__GOAL OF THE EXERCISE__: Using the word "template" as the filter, copy each matching line from the records.
Start of RECORDS SHOWN
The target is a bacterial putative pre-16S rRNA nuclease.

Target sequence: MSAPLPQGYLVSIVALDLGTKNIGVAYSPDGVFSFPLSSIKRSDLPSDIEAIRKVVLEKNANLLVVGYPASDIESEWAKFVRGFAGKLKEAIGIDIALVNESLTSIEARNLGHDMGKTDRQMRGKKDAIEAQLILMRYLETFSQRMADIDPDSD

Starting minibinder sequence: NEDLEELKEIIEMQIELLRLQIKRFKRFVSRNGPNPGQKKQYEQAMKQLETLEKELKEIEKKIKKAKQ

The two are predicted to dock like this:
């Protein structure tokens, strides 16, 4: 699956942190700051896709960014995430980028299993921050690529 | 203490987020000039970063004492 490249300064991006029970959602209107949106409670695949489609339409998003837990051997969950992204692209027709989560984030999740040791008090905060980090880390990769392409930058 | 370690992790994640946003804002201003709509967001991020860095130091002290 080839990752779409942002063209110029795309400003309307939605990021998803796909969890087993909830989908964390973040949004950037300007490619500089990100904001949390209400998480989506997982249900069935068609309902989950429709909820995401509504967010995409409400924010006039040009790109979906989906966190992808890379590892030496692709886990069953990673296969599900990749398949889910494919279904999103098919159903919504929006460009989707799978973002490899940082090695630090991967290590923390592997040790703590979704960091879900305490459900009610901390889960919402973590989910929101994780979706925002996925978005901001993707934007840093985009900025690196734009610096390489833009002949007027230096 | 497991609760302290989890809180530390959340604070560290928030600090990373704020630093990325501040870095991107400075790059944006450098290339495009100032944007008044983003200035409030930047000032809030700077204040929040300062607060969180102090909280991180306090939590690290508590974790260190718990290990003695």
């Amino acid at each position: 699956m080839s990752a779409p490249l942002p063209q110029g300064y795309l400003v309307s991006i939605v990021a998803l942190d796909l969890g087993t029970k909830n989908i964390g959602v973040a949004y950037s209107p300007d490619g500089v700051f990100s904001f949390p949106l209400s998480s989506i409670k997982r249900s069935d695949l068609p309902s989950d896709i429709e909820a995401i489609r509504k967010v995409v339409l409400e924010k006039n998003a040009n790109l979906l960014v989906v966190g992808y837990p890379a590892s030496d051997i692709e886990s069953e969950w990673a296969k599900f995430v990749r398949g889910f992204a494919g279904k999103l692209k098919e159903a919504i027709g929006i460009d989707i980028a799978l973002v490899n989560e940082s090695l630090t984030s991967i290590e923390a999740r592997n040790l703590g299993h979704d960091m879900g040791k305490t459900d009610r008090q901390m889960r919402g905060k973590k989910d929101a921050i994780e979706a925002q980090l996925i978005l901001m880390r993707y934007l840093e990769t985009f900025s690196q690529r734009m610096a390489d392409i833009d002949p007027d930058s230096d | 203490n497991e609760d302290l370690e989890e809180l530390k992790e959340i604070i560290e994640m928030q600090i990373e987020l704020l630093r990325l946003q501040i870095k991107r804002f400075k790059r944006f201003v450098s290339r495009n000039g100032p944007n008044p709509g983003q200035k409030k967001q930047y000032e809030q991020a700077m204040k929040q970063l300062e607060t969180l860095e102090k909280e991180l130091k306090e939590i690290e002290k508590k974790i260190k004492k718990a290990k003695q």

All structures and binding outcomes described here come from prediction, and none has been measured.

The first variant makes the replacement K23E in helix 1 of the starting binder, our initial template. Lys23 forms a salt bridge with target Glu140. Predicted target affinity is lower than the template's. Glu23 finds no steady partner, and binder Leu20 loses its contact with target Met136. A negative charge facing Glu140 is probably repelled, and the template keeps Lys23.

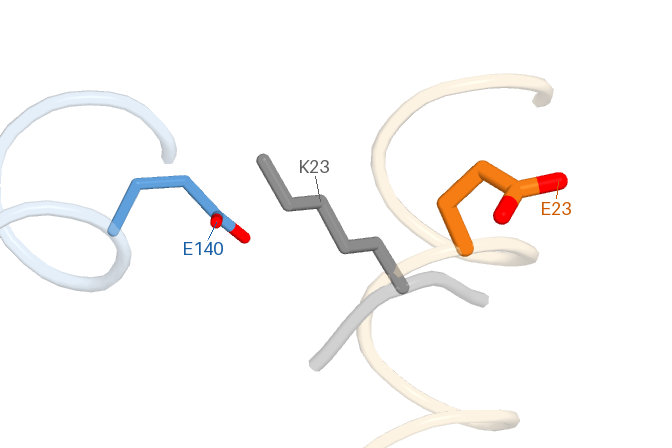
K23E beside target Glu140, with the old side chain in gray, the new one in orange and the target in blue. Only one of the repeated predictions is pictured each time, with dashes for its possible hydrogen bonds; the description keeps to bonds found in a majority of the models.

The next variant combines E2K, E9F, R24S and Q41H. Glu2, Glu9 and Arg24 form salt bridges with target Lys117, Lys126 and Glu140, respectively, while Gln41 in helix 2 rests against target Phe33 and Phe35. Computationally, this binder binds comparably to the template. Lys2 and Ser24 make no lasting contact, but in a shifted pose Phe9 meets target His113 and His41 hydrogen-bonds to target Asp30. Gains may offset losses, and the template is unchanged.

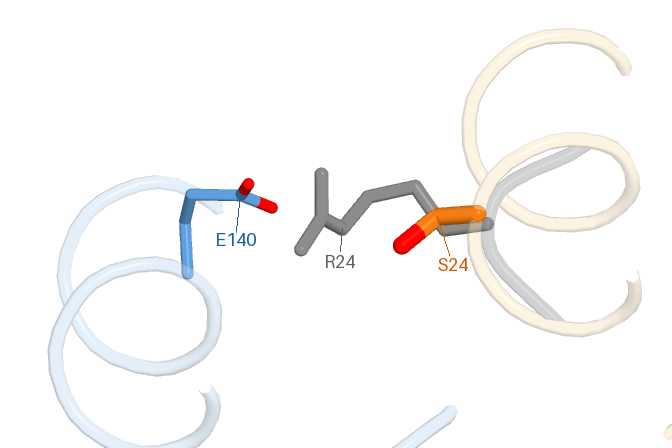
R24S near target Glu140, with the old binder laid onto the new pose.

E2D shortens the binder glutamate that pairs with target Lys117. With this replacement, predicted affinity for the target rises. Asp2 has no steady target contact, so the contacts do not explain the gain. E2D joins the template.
End of RECORDS SHOWN
__ANSWER TO THIS TASK__:
The first variant makes the replacement K23E in helix 1 of the starting binder, our initial template. Lys23 forms a salt bridge with target Glu140. Predicted target affinity is lower than the template's. Glu23 finds no steady partner, and binder Leu20 loses its contact with target Met136. A negative charge facing Glu140 is probably repelled, and the template keeps Lys23.
The next variant combines E2K, E9F, R24S and Q41H. Glu2, Glu9 and Arg24 form salt bridges with target Lys117, Lys126 and Glu140, respectively, while Gln41 in helix 2 rests against target Phe33 and Phe35. Computationally, this binder binds comparably to the template. Lys2 and Ser24 make no lasting contact, but in a shifted pose Phe9 meets target His113 and His41 hydrogen-bonds to target Asp30. Gains may offset losses, and the template is unchanged.
E2D shortens the binder glutamate that pairs with target Lys117. With this replacement, predicted affinity for the target rises. Asp2 has no steady target contact, so the contacts do not explain the gain. E2D joins the template.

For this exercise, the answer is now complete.